(Source data)

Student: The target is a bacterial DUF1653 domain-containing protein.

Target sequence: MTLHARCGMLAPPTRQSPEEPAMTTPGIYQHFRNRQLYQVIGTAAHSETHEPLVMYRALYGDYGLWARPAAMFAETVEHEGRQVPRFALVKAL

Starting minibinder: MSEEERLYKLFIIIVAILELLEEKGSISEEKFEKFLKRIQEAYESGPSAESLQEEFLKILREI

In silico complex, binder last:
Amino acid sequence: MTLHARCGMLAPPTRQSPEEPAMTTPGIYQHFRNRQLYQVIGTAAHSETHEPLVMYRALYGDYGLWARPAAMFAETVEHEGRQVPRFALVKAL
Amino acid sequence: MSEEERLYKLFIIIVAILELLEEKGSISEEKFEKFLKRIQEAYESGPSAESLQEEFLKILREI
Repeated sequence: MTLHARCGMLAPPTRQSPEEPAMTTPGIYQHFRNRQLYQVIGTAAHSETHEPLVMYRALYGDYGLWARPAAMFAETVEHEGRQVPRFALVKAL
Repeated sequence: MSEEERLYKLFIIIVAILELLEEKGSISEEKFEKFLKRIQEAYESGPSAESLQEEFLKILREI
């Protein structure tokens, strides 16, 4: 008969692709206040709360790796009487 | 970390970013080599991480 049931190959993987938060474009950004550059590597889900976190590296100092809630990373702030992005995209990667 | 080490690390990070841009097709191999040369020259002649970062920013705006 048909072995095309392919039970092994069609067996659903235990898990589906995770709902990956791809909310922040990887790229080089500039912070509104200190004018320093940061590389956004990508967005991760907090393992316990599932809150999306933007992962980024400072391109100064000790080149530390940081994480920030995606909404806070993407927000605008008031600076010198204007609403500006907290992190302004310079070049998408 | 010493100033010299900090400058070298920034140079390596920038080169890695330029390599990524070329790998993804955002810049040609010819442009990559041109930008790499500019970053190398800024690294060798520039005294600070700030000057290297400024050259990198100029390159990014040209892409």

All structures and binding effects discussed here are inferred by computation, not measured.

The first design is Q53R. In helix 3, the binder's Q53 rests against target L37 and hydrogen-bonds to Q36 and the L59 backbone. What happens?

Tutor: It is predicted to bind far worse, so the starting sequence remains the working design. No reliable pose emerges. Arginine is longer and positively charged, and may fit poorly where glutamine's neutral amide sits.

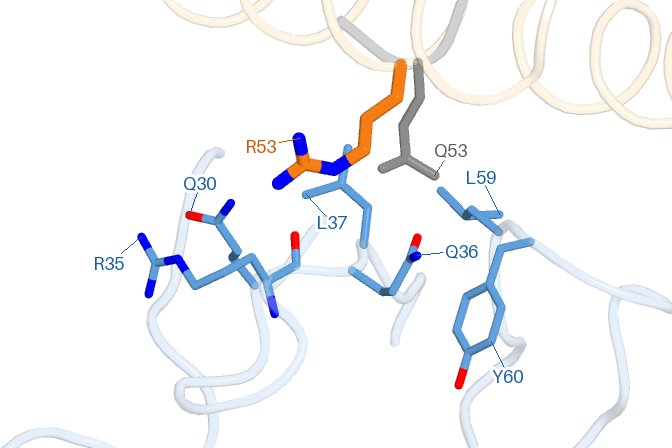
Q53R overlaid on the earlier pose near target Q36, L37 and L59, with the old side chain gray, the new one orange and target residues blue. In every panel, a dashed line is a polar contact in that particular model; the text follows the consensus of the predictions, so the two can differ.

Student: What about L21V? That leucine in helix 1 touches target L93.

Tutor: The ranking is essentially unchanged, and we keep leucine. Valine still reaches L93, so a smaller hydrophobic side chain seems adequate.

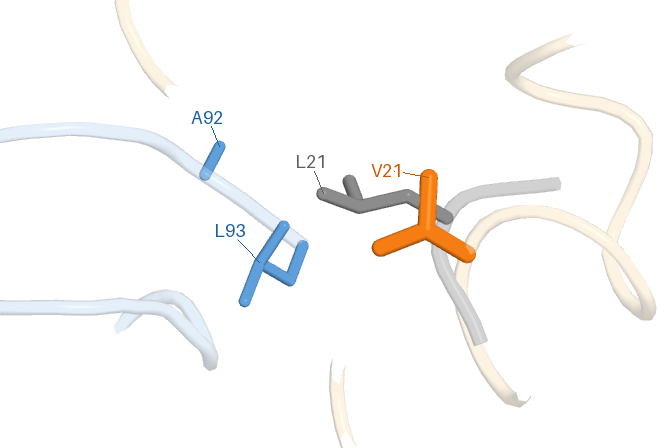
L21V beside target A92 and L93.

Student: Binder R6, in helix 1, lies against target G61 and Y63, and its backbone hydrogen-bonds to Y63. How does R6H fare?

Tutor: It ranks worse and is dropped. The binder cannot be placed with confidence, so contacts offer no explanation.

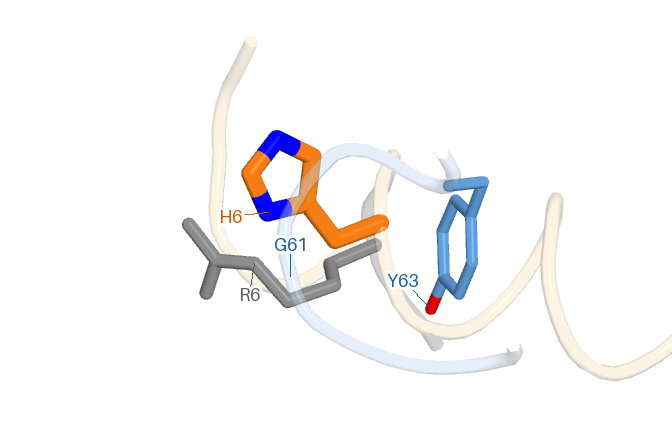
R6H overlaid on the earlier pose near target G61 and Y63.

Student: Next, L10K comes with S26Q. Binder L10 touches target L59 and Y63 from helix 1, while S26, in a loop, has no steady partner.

#### Exercise:
Every line from the one with "R6H overlaid on" to the end of the records above should be returned exactly, and no other lines.

#### Response to the exercise:
R6H overlaid on the earlier pose near target G61 and Y63.

Student: Next, L10K comes with S26Q. Binder L10 touches target L59 and Y63 from helix 1, while S26, in a loop, has no steady partner.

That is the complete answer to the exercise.